◆ Exercise goal: The listing below holds a line with "Binder Y56R near" and a later line with "Biochemist: Quick sanity". Write out those two lines and every line between them, exactly, and nothing else.
═══ Exercise inputs ═══
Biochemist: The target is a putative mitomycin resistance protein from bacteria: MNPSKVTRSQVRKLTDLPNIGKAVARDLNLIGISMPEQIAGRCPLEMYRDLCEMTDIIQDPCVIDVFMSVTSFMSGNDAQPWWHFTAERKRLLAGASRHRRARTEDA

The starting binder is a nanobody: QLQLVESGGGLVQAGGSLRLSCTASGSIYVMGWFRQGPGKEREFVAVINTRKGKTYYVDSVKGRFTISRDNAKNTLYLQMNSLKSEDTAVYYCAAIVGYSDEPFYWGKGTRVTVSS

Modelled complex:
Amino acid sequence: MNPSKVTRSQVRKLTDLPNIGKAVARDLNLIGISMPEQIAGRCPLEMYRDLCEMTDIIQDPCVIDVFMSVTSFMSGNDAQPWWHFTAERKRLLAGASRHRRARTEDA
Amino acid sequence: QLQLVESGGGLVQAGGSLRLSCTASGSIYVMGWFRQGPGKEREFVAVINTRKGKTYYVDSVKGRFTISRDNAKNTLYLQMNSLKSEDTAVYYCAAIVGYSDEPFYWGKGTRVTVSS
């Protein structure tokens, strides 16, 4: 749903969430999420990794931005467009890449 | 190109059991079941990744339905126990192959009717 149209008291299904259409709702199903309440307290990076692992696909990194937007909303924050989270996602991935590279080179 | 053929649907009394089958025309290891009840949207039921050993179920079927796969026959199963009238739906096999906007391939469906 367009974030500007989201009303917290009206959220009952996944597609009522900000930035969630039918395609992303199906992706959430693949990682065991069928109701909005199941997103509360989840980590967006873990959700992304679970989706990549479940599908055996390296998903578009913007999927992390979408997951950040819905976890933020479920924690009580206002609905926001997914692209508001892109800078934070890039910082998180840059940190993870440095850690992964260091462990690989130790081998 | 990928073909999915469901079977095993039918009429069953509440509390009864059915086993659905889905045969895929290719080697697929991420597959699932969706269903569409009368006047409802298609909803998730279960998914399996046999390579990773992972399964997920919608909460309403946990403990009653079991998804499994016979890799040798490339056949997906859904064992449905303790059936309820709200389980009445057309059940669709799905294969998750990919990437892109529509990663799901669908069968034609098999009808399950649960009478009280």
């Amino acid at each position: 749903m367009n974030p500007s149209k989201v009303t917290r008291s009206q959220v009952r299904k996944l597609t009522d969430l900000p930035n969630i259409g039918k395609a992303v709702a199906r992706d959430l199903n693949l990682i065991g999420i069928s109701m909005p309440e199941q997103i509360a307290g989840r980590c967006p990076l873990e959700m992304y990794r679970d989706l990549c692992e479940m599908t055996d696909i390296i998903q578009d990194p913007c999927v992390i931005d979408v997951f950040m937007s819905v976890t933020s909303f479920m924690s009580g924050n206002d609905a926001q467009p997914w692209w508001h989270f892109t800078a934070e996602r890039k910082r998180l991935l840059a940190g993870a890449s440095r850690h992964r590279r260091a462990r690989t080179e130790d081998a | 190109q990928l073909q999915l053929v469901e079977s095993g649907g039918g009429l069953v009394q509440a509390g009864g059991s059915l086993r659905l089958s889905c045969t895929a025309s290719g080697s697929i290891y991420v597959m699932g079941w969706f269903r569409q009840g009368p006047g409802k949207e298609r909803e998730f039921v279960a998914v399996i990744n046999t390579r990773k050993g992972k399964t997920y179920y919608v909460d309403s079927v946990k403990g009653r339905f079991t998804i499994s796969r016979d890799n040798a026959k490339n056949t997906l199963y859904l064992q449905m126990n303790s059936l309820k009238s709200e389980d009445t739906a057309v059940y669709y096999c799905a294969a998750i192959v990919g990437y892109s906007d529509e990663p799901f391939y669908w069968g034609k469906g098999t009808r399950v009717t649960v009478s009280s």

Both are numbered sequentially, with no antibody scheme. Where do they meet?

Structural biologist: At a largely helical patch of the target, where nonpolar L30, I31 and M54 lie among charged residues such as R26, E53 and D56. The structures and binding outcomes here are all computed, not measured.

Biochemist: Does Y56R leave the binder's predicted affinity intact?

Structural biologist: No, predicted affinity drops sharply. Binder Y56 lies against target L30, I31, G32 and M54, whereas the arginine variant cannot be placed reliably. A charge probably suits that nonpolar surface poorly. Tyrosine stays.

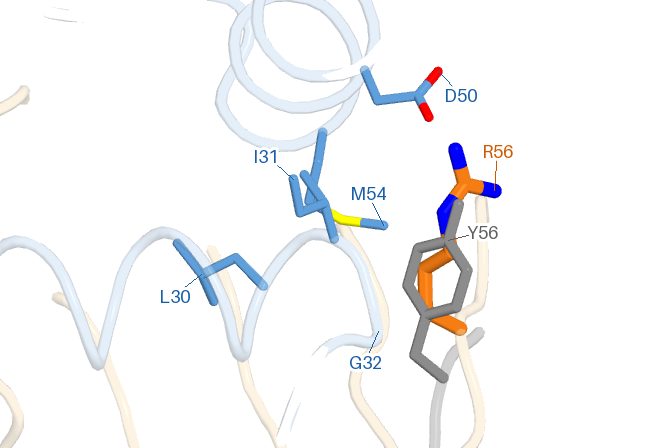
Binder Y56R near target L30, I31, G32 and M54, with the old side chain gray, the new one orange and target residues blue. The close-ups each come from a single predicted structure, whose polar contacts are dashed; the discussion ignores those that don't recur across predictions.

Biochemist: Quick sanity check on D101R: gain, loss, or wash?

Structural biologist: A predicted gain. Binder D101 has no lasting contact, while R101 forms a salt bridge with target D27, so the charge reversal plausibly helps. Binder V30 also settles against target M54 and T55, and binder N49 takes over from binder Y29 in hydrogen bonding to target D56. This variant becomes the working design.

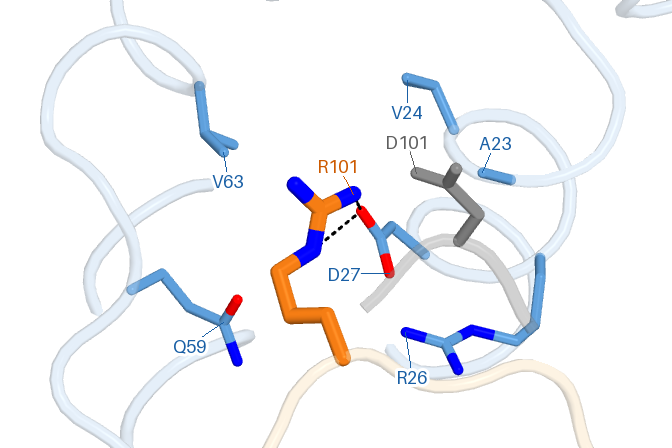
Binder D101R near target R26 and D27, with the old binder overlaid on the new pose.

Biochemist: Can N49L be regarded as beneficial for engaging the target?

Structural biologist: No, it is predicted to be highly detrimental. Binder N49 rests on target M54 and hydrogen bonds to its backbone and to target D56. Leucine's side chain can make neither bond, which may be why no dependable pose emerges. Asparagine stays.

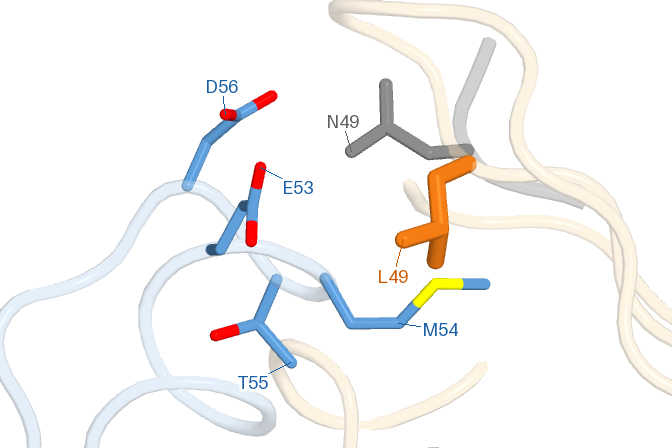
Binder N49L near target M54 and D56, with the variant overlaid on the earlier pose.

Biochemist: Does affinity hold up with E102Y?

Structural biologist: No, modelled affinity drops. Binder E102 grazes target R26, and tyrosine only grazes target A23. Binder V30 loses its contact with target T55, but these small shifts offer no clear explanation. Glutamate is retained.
═══
═══ Exercise inputs ═══
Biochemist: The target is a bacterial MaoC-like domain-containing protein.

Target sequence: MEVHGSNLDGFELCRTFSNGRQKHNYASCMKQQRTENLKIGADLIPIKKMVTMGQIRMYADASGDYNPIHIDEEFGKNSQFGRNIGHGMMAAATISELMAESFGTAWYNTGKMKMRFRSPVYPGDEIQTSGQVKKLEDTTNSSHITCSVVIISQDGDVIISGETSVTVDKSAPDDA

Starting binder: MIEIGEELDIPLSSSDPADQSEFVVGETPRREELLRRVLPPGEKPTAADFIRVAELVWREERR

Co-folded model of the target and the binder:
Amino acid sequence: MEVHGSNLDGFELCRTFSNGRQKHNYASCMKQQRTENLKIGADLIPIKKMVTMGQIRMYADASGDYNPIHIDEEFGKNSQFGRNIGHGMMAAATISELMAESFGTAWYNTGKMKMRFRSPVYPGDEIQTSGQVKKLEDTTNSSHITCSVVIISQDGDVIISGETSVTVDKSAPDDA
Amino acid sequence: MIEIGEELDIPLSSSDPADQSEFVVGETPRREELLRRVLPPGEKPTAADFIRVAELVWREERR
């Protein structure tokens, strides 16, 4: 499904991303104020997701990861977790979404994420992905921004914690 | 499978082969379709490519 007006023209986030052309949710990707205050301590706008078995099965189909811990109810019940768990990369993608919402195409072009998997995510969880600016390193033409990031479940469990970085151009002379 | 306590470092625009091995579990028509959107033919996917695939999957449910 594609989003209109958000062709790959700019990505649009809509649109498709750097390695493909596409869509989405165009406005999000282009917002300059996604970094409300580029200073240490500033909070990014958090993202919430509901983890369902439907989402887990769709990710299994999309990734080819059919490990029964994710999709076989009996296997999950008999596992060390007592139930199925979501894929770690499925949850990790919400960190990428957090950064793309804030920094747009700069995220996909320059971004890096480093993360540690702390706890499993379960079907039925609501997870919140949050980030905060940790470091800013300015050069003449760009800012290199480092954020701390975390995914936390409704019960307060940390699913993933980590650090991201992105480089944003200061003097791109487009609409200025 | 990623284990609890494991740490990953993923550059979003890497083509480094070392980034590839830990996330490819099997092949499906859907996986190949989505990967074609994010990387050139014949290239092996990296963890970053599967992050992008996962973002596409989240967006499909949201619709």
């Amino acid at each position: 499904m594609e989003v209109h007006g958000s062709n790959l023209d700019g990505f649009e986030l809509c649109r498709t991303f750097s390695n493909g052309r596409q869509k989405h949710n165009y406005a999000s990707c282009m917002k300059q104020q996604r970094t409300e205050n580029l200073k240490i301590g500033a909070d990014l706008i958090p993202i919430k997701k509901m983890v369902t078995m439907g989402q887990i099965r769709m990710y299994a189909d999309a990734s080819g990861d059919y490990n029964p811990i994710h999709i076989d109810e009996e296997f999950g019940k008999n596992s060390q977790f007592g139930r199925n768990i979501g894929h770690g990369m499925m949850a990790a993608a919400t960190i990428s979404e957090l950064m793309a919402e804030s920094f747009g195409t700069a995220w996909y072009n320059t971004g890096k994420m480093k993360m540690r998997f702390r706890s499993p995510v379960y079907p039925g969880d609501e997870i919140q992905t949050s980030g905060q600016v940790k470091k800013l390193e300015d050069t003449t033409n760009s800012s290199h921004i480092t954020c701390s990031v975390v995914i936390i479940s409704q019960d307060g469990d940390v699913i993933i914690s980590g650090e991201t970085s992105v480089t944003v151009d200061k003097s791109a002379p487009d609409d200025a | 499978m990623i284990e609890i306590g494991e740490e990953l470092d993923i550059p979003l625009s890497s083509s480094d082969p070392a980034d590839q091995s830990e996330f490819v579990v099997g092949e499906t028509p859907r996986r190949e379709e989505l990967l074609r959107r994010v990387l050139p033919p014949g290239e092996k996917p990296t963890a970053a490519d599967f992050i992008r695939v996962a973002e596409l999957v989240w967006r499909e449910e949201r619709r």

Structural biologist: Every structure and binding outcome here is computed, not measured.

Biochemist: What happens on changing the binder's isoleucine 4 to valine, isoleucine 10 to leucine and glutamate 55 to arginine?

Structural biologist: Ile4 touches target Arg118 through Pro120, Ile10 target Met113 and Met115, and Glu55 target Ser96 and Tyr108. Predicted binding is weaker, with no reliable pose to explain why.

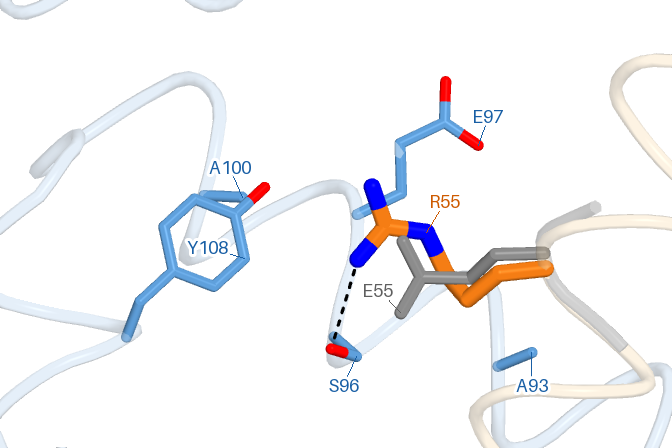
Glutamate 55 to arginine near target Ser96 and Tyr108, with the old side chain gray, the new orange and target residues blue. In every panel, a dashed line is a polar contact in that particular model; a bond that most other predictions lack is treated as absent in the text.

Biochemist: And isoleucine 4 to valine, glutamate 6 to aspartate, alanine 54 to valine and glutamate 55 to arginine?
═══
◆ Response to this task:
Binder Y56R near target L30, I31, G32 and M54, with the old side chain gray, the new one orange and target residues blue. The close-ups each come from a single predicted structure, whose polar contacts are dashed; the discussion ignores those that don't recur across predictions.

Biochemist: Quick sanity check on D101R: gain, loss, or wash?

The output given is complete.